Conclusions: These data raise awareness of SPM as a clinically relevant long-term adverse event in patients receiving CAR T-cell therapy. However, our findings do not indicate that SPM frequency is higher with CAR-T versus previous standard-of-care strategies.

Figure 1.. Forest plot of SPM point estimates across all study cohorts and stratified by disease entity.

Forest plot illustrating SPM point estimates and 95% confidence intervals (95% CI) stratified by disease entity. The results of the random effects model and measures of heterogeneity are shown for each disease entity. Data is presented as point estimate proportion with error bars showing 95% CI. The p-value for the comparison of subgroups was derived from a two-sided test for subgroup differences (random effects model). Heterogeneity measures including I² are depicted (I² between 50% to 75% indicates moderate-to-high study heterogeneity). Abbreviations: IL = indolent lymphoma, LBCL = large B-cell lymphoma, MCL = mantle cell lymphoma, MM = multiple myeloma, SPM = second primary malignancy.
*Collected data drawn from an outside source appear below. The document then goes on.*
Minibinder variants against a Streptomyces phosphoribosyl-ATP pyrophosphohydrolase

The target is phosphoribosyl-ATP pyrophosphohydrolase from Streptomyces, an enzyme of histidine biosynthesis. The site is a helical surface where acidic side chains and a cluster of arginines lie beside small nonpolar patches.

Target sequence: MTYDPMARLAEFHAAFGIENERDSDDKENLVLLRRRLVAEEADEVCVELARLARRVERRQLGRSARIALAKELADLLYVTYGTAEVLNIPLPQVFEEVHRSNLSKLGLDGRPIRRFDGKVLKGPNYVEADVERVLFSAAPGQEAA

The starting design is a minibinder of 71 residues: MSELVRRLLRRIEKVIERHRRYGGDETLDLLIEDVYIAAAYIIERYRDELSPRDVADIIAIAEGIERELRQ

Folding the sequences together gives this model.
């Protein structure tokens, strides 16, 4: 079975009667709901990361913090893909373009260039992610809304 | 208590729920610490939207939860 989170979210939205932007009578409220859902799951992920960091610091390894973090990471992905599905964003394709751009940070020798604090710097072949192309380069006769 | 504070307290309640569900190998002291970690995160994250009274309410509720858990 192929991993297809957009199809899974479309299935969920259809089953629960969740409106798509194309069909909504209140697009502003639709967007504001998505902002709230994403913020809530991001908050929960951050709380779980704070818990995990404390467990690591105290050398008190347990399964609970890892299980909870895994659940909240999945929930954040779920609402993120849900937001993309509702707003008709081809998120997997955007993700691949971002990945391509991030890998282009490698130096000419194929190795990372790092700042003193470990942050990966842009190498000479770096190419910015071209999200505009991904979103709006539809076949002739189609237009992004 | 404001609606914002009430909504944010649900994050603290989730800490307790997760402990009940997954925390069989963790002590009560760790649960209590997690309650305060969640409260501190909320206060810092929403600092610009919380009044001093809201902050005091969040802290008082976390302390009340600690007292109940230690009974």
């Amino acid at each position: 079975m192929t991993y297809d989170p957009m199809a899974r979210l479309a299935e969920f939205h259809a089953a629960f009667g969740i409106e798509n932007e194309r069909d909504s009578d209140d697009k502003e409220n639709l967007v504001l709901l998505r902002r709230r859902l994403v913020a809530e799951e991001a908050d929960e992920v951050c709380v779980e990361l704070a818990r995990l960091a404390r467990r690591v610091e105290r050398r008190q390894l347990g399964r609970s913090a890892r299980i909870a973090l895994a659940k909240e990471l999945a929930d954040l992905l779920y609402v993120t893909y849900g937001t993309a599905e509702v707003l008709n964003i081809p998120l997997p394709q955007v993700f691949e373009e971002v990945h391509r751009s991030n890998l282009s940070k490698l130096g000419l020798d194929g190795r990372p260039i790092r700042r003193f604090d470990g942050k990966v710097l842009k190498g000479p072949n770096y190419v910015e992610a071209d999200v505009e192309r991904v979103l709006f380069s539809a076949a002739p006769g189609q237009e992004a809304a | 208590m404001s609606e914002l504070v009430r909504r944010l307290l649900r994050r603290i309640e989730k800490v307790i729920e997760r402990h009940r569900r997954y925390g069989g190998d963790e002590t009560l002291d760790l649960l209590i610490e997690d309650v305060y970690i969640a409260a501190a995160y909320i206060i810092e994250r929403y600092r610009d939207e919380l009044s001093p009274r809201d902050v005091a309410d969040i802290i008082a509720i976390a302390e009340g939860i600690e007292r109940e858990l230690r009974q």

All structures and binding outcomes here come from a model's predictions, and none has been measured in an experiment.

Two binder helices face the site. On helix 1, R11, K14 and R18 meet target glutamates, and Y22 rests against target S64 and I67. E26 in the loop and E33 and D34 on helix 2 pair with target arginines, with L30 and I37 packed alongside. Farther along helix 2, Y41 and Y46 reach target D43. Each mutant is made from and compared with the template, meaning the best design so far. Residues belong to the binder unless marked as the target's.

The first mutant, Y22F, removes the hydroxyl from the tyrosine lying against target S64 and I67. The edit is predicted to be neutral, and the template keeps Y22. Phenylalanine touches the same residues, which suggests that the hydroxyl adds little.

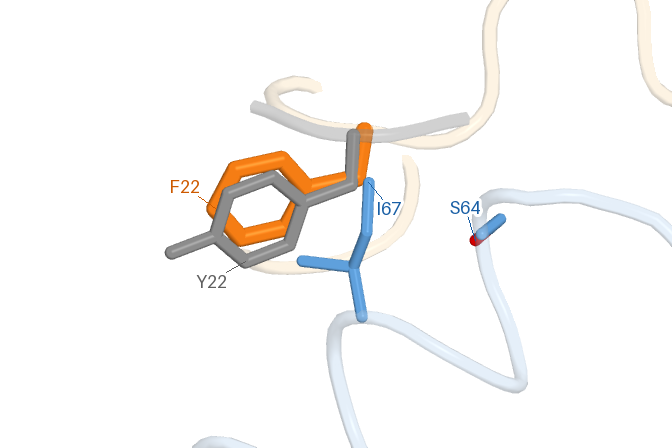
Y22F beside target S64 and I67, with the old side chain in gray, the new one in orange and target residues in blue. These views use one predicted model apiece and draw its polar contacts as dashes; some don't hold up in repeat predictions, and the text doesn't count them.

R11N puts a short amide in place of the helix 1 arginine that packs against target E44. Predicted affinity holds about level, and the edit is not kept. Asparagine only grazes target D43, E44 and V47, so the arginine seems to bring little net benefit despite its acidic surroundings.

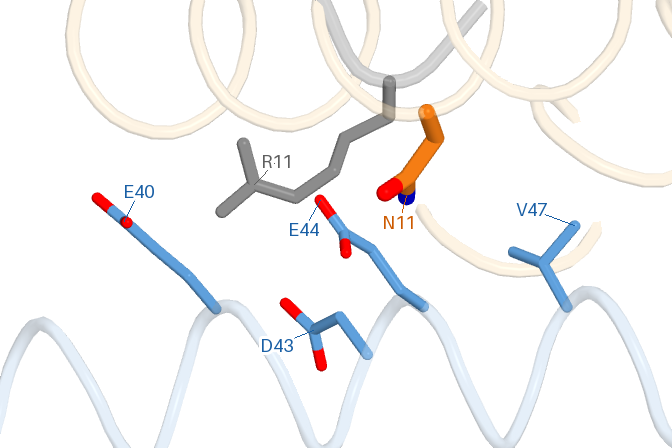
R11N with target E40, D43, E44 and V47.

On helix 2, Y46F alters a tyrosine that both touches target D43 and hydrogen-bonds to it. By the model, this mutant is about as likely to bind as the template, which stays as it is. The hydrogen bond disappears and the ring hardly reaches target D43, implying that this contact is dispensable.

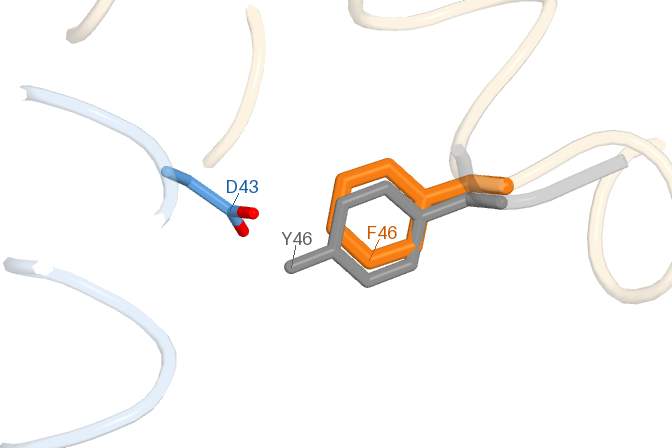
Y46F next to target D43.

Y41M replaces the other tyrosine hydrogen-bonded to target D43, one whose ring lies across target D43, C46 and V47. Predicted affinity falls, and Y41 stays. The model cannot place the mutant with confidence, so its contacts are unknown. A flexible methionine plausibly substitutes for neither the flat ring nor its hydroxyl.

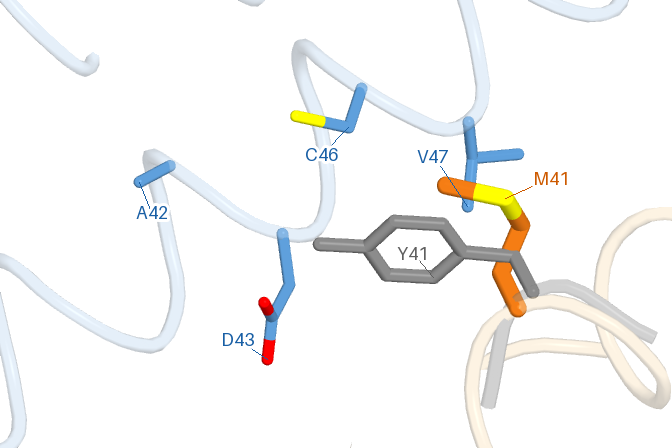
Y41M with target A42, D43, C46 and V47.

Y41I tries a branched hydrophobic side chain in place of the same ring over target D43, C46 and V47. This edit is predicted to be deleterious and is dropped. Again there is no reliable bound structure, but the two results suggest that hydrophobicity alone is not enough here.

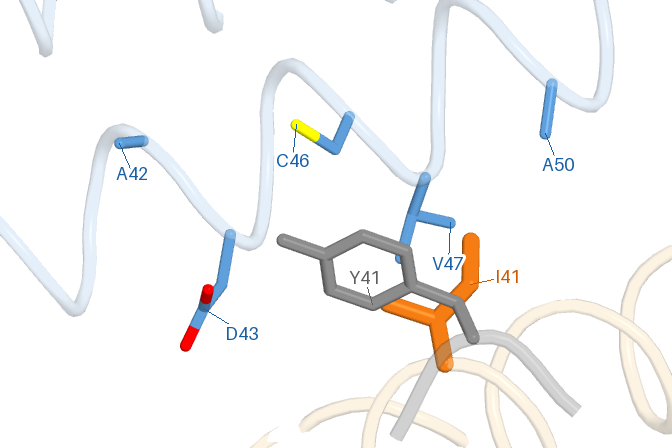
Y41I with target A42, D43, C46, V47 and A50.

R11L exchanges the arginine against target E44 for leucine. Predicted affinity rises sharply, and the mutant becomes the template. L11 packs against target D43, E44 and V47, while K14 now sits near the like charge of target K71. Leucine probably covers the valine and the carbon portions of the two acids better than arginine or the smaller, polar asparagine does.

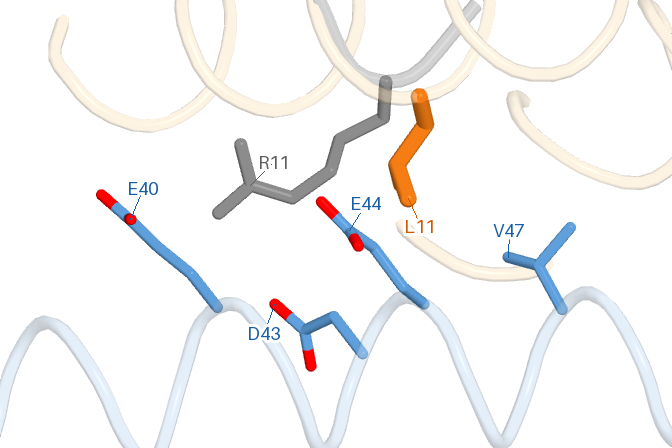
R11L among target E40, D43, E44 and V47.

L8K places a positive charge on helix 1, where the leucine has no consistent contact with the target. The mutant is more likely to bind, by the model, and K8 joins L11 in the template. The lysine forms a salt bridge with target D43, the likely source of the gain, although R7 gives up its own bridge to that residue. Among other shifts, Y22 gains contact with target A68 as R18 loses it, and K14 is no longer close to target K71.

Figure 2.. Subgroup analyses of SPM point estimates

Comparison of aggregated SPM point estimates with 95% CIs for A follow-up time (above median n = 17, below median n = 17), B inclusion of patients with prior HCT (> 35% n = 12, < 35% n = 20), C number of prior lines (> 3 n = 10, < 3 n = 19), D age (< 61 years n = 14, > 61 years n = 11), and E treatment setting (CT n = 21, RW n = 13). To compare follow-up times, prior HCT and therapy line exposure as well as for age, we classified studies using the respective median values. P-values for the comparison of SPM point estimates were derived from the test for subgroup differences (random effects model). Size of included patients per study is illustrated by point size. Abbreviations: CT = clinical trial, HCT = hematopoietic cell therapy, SPM = secondary primary malignancy, RW = real-world.

Figure 3.. Forest plot of SPM point estimates in CAR-T versus standard-of-care arms in a subgroup of randomized clinical trials.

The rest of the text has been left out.